Vaccines against leishmaniasis: using controlled human infection models to accelerate development
Published in Expert Review of Vaccines, 2021
Vivak Parkash, Paul M. Kaye, Alison M Layton, Charles J Lacey
The early part of the 20th century bought with it an abundance of small experiments in quick succession that improved the understanding of the disease, the parasite and mode of transmission. The first documented experimental transmission to humans was in 1907, using subcutaneous inoculation [40]. Further work suggested the association of the Leishmania parasite with the sand fly [41]. The role of the sand fly in transmission of the parasite was then confirmed in experiments on human participants, although these early investigations did not expose humans directly to sandflies [42]. The first documented human exposure to sand flies in an experimental setting involved xenodiagnosis to confirm transmission to non-infected sand flies from infected human participants [43]. Further pioneering work by Adler and Theodor in the early 20th century successfully confirmed the transmission of Leishmania from phlebotomine sand flies directly to humans and this has been reproduced since, as well as many experimental human infections using parenteral methods [44–51]. This early work elucidated the life cycle of the Leishmania parasite in the sand fly and the finding of transmission via sand fly bite was made.
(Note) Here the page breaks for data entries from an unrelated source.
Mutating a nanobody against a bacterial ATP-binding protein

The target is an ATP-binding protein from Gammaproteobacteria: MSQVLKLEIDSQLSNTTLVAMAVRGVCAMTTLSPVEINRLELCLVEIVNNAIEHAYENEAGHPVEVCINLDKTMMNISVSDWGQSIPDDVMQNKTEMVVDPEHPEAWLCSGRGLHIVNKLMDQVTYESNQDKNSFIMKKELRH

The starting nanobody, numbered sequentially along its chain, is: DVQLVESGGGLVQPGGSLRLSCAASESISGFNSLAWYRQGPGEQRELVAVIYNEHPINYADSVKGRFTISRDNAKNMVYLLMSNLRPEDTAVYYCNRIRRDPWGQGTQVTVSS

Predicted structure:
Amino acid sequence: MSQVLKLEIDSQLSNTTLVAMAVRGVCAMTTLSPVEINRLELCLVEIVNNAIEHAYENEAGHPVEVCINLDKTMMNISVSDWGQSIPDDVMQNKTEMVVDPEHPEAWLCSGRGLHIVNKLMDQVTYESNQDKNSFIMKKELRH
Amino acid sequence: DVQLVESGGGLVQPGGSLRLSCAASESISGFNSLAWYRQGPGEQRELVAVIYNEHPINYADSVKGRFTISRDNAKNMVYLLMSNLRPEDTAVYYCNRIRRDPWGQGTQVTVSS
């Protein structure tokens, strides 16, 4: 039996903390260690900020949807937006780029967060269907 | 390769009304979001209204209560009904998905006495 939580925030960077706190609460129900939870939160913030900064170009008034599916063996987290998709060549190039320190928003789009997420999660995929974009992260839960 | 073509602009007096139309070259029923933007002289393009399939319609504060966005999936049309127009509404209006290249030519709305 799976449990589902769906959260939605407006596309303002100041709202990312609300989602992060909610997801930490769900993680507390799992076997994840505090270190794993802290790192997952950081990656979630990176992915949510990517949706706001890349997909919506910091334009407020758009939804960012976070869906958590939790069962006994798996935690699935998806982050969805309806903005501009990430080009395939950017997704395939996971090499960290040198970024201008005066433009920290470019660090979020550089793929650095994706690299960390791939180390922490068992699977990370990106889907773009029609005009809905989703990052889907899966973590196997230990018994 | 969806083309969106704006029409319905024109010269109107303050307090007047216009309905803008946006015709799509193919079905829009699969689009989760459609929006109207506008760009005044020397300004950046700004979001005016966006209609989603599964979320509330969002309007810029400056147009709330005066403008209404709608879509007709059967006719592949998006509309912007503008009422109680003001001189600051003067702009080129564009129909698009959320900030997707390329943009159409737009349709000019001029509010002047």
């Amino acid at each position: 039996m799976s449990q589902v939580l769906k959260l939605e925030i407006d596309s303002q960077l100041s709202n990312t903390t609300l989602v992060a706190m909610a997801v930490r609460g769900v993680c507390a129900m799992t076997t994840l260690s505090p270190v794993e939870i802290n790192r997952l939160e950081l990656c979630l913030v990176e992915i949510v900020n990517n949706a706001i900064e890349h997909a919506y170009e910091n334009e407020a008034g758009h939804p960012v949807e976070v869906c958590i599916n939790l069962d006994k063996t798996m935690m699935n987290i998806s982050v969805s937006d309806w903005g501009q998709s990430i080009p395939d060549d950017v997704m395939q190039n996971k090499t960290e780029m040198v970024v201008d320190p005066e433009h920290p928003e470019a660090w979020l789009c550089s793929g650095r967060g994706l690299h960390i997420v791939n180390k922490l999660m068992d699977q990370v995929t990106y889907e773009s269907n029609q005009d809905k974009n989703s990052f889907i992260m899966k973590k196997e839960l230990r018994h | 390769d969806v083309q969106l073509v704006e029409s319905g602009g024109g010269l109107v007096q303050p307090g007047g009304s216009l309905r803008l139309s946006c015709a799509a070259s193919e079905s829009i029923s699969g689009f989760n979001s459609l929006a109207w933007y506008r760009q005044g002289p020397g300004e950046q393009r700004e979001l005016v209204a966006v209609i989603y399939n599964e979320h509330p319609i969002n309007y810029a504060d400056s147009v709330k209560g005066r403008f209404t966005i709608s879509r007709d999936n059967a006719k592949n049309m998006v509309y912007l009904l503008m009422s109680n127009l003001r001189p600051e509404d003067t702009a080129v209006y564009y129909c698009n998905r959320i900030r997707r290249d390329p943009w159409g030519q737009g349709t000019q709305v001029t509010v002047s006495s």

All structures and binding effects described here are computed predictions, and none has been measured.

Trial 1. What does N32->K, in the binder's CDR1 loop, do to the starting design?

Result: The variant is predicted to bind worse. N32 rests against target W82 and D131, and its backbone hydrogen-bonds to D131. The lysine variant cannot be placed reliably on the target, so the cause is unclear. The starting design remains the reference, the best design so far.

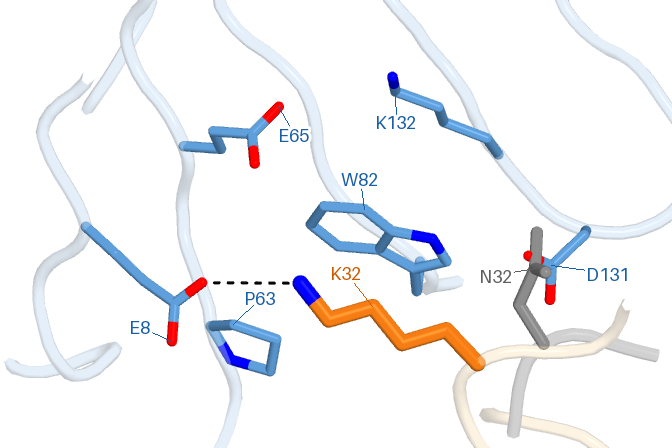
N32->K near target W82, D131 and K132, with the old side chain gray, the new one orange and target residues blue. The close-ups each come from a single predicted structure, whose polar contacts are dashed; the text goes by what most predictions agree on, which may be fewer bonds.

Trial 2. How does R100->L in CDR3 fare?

It was also demonstrated that artificial feeding on infected tissue was comparable to transmission from human to sand fly [52,53]. Subsequent studies demonstrated transmission using different sand fly and Leishmania species [54–56]. Inoculation of Leishmania infantum, causing canine leishmaniasis, into human participants, which demonstrated the ability for similar Leishmania species to infect and manifest similar disease phenotypes across mammalian species, confirmed the suggestions of an infectious reservoir across species with relevance to human disease [57].